Though we are reasonably comfortable that the transfer of the shares from the name of the partnership into the names of each individual partner does not, in itself, give rise to any tax implications, we are concerned that the appointment of the remaining eight partners as directors, coupled with the transfer of those shares, could give rise to an income tax charge based on their value.
We guess, though, that this will depend on whether the partners are already regarded as owning the shares, for income tax purposes, by virtue of being partners of the partnership.
Readers’ thoughts on this, and on any other tax implications that we may have overlooked, would be appreciated.
Query 17,784 – Shared-out
Restricted relief?
I have just acquired a new client, a married sole trader who operates a general retail store from trading premises which are occupied for the purpose of the trade, but jointly owned by the trader and his wife.
Although his wife is employed in the business, she is not and never has been a part-owner of the business.

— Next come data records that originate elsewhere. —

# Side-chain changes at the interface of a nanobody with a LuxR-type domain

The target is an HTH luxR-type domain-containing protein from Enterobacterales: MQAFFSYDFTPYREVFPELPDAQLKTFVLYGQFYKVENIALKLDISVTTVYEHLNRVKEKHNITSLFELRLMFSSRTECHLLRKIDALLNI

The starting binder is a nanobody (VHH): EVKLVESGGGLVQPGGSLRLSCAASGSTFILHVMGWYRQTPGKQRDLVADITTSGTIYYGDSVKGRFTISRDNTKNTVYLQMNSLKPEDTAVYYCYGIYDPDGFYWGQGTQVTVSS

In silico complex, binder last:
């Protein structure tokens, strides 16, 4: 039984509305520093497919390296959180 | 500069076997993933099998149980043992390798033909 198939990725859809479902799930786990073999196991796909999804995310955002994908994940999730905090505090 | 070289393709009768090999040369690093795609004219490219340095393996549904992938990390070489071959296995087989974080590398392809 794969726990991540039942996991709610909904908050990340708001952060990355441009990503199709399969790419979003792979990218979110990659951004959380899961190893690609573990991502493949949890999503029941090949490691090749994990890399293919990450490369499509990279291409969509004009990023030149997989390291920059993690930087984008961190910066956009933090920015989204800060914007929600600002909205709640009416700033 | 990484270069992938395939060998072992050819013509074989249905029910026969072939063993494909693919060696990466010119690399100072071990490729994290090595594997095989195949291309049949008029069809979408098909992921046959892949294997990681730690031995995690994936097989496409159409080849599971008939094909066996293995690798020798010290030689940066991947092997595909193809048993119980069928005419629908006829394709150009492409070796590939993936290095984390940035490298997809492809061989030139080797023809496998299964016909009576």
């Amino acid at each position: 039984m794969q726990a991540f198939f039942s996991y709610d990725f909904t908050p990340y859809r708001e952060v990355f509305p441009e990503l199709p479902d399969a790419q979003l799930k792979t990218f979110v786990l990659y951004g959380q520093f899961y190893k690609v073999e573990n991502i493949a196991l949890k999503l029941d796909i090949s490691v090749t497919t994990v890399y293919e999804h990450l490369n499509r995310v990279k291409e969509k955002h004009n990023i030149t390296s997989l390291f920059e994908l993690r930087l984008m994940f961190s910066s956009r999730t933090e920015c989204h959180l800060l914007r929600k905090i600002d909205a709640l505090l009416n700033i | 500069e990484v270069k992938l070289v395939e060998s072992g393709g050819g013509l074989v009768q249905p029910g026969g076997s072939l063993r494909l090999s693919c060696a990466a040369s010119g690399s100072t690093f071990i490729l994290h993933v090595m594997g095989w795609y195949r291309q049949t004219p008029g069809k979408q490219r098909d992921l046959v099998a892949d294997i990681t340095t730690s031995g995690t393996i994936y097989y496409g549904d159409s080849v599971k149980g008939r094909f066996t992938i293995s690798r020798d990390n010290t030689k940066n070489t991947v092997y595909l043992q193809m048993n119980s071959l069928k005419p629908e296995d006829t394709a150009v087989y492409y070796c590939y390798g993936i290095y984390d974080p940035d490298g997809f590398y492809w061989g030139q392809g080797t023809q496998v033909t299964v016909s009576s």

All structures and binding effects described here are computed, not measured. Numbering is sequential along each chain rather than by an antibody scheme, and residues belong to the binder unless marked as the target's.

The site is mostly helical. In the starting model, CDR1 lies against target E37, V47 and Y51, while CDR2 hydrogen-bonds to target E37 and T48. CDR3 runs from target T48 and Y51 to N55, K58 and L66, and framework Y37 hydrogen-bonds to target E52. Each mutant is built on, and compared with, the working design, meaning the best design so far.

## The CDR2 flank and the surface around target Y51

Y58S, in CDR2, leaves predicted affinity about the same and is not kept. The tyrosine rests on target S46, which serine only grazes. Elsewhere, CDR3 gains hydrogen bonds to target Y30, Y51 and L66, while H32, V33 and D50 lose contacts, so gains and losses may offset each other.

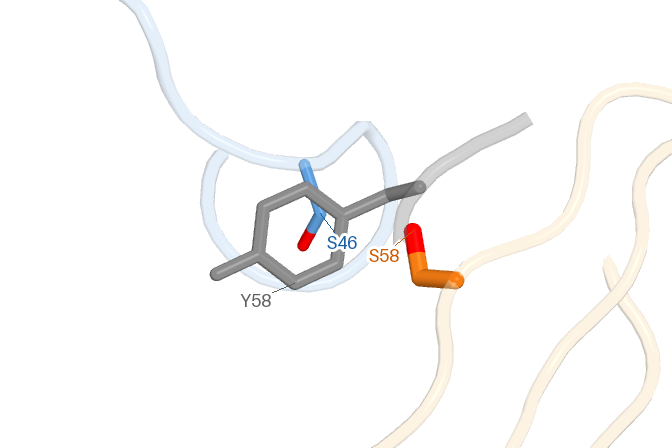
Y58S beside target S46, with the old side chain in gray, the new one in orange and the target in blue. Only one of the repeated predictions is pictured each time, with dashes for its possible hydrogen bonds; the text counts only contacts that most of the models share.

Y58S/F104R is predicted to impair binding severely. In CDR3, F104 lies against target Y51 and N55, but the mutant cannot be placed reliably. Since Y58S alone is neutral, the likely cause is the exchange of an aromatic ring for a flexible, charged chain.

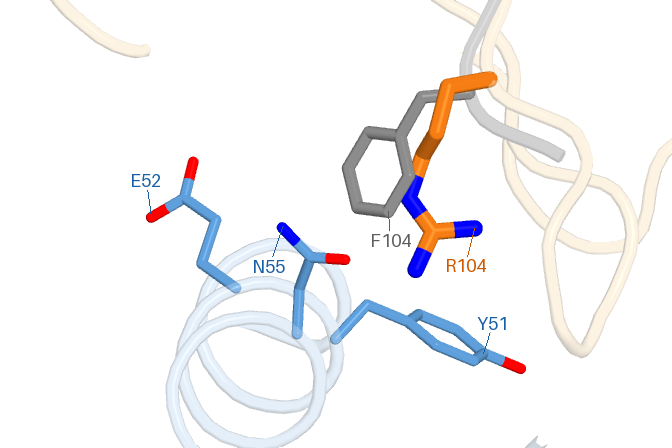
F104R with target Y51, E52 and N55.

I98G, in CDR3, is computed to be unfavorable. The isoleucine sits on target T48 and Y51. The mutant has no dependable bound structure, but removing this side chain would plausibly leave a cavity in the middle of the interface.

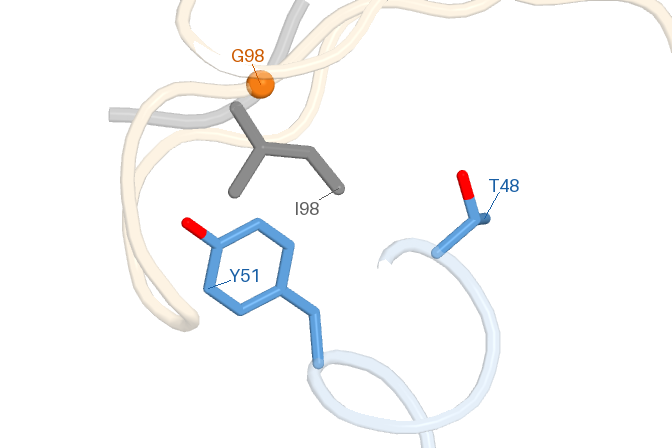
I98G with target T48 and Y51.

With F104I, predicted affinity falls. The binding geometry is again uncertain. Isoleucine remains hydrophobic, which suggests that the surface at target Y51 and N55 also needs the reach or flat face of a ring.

The couple are now intending to sell the trade and – some time after disposal of the trade – plan to make a separate disposal of the premises from which the trade is operated.
Under the terms of TCGA 1992, s 169I(2)(b) and (4) there appears to be an extension to entrepreneurs’ relief where an asset used for the purpose of the trade is sold within three years of the disposal of the trade itself.
However, in this case, and which I am sure must be a fairly common occurrence, the trading premises are owned jointly by husband and wife, whereas the trade is operated solely by the husband, albeit with the wife as an employee.
It is my understanding, therefore, that entrepreneurs’ relief on future disposal of the trading premises, assuming the other conditions are met, will only extend to 50% of the capital gain arising thereon.
Readers’ comments would be very much appreciated.
Query 17,785 – FiftyFifty
Another pension
I was looking forward to reading the responses to the Readers’ Forum query Spouse’s pension by Prudence, as I have a number of clients in a similar position.
In short, I have been wondering whether a company can justify paying pension contributions to the spouse of an employee as part of that employee’s overall remuneration strategy.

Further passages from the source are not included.